Local groups from Pará, such as Cordão da Bicharada, a traditional carnival group from the state, participated in the conference, as well as renowned artists from the Brazilian scene such as Ney Matogrosso, Fafá de Belém, Lenine, Gilberto Gil, Anitta, Gaby Amarantos, Seu Jorge and British artist Chris Martin.

== Opinion ==
After returning from Belém, German Chancellor Friedrich Merz drew controversy when he compared Germany and Brazil during a trade conference in Berlin. Merz remarked that Germans lived in “one of the most beautiful countries in the world” and stated that he and the journalists who accompanied him on the return flight were “delighted to be back in Germany and to have left that place.” His comments were widely criticized by Brazilian officials. President Luiz Inácio Lula da Silva, Pará Governor Helder Barbalho, and Belém Mayor Igor Normando all condemned Merz's characterization of the host city.

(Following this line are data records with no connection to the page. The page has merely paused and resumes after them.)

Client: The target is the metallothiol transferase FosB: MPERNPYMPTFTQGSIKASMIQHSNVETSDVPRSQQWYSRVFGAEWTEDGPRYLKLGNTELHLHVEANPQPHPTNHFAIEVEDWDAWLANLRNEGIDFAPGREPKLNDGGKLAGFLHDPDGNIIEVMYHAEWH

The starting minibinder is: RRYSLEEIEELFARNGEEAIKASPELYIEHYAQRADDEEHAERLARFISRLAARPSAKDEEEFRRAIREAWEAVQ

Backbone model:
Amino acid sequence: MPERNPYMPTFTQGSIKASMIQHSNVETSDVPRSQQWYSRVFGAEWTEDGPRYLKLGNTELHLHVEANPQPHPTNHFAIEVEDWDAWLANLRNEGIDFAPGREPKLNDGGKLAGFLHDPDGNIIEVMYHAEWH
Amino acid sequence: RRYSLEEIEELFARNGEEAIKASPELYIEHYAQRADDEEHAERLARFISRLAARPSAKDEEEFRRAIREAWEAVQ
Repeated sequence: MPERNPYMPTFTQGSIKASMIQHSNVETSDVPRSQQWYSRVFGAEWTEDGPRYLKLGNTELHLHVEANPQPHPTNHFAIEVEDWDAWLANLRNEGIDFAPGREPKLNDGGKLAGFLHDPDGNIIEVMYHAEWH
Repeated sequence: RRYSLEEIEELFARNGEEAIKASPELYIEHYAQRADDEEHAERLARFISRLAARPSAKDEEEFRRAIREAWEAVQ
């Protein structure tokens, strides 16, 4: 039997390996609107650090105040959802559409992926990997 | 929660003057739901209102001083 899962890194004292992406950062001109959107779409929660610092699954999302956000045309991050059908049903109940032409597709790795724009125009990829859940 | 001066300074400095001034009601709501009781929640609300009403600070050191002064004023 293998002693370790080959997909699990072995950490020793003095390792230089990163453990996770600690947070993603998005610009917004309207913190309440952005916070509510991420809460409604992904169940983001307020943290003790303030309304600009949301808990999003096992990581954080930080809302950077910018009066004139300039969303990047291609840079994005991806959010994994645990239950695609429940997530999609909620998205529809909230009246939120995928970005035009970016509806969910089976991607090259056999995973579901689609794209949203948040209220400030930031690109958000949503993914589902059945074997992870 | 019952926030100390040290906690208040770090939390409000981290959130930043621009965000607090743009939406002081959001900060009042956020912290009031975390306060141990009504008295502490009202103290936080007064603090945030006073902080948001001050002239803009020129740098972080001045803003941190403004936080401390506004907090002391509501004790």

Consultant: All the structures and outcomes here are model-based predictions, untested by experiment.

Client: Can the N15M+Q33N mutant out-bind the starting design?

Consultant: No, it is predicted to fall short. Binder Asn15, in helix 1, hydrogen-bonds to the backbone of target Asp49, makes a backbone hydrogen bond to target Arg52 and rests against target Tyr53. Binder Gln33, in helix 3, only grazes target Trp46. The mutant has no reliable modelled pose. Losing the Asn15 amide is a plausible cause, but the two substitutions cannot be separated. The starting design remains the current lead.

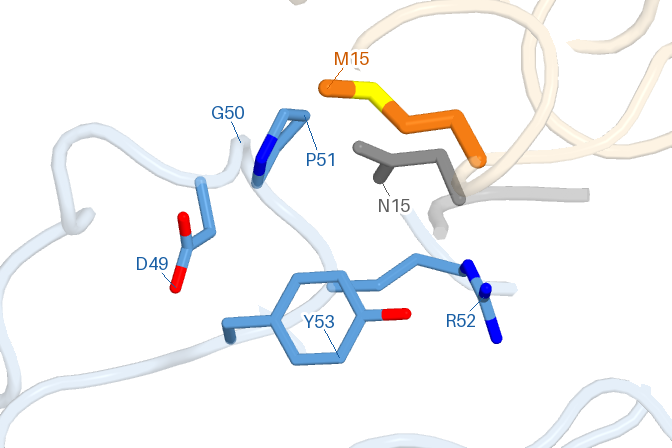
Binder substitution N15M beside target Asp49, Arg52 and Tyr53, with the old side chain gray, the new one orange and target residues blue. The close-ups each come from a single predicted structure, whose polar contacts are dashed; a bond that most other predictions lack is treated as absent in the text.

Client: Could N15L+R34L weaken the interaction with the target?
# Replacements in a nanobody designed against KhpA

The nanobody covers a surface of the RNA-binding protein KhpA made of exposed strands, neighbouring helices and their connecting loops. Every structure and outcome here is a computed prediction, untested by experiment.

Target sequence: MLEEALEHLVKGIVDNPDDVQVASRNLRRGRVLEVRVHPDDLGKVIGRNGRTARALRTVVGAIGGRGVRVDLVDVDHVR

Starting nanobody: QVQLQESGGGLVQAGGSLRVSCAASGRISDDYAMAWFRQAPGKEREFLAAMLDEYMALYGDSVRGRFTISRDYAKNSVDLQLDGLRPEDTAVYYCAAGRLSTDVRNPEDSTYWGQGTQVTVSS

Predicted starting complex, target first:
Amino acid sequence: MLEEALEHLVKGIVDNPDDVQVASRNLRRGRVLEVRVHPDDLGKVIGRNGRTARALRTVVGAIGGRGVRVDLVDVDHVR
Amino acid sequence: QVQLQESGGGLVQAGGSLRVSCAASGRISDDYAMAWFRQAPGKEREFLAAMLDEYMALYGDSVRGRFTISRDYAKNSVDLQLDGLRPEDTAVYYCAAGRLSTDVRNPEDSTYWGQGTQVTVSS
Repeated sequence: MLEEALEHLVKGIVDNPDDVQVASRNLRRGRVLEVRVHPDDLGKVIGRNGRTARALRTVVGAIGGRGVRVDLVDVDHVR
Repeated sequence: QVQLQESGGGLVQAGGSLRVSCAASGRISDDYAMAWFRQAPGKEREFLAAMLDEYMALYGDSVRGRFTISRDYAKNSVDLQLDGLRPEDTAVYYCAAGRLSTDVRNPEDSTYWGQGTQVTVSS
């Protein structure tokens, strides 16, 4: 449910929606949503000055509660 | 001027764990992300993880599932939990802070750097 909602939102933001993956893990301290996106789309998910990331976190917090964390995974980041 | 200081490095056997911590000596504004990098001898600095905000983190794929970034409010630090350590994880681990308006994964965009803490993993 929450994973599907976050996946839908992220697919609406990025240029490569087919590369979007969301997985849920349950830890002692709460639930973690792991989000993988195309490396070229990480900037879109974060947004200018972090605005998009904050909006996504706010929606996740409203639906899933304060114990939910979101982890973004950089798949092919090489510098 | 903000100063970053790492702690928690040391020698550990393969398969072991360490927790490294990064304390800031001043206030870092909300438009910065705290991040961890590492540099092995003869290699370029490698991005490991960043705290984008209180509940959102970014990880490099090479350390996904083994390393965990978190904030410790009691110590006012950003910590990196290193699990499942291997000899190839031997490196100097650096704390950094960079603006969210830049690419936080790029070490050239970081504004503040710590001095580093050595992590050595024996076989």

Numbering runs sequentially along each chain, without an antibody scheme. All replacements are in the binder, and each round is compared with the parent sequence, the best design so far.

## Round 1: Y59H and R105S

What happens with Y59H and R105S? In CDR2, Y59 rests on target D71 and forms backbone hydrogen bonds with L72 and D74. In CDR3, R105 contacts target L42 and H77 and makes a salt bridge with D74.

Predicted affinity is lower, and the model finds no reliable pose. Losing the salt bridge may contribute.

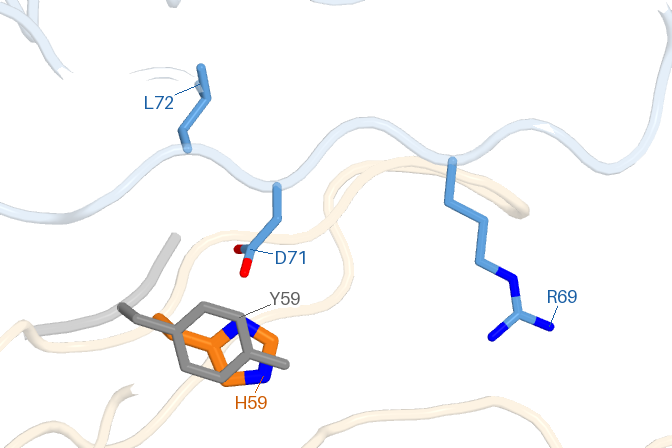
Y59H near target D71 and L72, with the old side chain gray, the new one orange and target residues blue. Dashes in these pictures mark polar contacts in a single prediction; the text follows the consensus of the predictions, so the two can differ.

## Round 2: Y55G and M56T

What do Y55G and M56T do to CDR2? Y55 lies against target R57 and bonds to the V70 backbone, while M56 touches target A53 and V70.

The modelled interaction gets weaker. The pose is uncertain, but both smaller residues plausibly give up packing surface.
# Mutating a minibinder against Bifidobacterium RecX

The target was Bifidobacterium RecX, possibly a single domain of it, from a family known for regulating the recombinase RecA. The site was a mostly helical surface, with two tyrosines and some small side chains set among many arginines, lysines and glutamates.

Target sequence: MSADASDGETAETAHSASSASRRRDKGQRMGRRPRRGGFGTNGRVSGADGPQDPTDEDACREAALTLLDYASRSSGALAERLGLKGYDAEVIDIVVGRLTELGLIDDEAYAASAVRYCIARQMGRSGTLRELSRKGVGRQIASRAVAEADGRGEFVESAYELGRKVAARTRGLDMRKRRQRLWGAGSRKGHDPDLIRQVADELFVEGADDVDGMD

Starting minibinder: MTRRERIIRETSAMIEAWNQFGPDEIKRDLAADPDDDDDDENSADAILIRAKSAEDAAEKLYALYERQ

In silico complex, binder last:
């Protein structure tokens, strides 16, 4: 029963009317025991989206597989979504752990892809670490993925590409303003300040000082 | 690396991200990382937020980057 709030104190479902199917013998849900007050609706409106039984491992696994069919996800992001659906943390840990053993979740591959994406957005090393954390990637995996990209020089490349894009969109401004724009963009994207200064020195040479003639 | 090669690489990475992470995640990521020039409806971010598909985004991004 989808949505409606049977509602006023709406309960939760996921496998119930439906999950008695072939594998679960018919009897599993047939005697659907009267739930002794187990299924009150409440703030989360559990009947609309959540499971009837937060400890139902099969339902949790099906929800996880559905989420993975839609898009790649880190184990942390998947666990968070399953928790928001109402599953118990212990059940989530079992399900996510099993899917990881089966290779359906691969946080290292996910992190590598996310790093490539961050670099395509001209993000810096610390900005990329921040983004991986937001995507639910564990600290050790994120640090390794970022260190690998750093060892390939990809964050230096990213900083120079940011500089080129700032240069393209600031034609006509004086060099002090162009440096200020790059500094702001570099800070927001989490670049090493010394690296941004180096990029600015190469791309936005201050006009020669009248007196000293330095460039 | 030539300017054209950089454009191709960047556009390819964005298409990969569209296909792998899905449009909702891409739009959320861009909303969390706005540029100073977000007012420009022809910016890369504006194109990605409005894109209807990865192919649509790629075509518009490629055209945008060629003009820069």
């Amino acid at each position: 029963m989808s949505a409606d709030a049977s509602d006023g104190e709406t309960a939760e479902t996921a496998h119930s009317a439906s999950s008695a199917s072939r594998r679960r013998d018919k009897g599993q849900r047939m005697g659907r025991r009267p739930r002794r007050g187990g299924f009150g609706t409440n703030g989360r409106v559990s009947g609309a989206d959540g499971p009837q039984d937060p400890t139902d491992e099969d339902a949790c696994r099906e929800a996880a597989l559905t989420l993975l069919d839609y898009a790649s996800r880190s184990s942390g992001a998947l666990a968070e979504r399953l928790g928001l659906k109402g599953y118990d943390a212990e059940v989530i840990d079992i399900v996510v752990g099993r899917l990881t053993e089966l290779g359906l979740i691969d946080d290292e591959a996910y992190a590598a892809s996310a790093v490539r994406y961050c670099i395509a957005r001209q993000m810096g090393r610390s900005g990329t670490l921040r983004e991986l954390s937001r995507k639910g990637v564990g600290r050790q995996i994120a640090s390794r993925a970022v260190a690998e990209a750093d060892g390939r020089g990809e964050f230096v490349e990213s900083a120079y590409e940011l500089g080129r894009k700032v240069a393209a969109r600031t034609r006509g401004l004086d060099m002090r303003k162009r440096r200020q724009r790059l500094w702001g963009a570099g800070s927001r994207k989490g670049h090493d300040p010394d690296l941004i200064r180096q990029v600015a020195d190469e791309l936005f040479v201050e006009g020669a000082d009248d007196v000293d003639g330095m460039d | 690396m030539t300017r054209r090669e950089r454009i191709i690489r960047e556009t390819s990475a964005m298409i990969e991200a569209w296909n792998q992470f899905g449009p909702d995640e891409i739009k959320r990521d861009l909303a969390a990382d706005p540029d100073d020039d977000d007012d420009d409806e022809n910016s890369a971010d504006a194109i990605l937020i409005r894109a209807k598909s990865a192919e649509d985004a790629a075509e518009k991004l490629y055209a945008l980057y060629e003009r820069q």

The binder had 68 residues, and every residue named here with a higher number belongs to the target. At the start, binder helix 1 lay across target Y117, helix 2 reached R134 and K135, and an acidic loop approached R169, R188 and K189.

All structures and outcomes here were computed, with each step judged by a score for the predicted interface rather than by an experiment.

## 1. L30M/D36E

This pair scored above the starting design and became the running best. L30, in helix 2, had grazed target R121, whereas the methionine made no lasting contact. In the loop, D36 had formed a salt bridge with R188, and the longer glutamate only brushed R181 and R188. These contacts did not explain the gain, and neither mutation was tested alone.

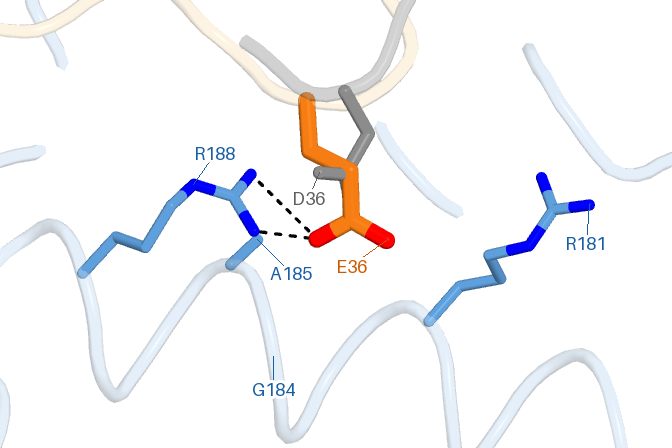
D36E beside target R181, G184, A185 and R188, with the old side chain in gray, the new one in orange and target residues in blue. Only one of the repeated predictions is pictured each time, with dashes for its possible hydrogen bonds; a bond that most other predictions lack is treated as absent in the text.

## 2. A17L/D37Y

Amid the backlash, Germany's Federal Minister for the Environment, Carsten Schneider, sought to ease tensions, describing Brazil as “a wonderful country” and expressing regret that he had not stayed longer after the conference. Shortly afterward, the German government announced a commitment of €1 billion to the Tropical Forest Forever Facility, a Brazilian proposal introduced during COP30. Merz later stated that he would not apologize for his remarks.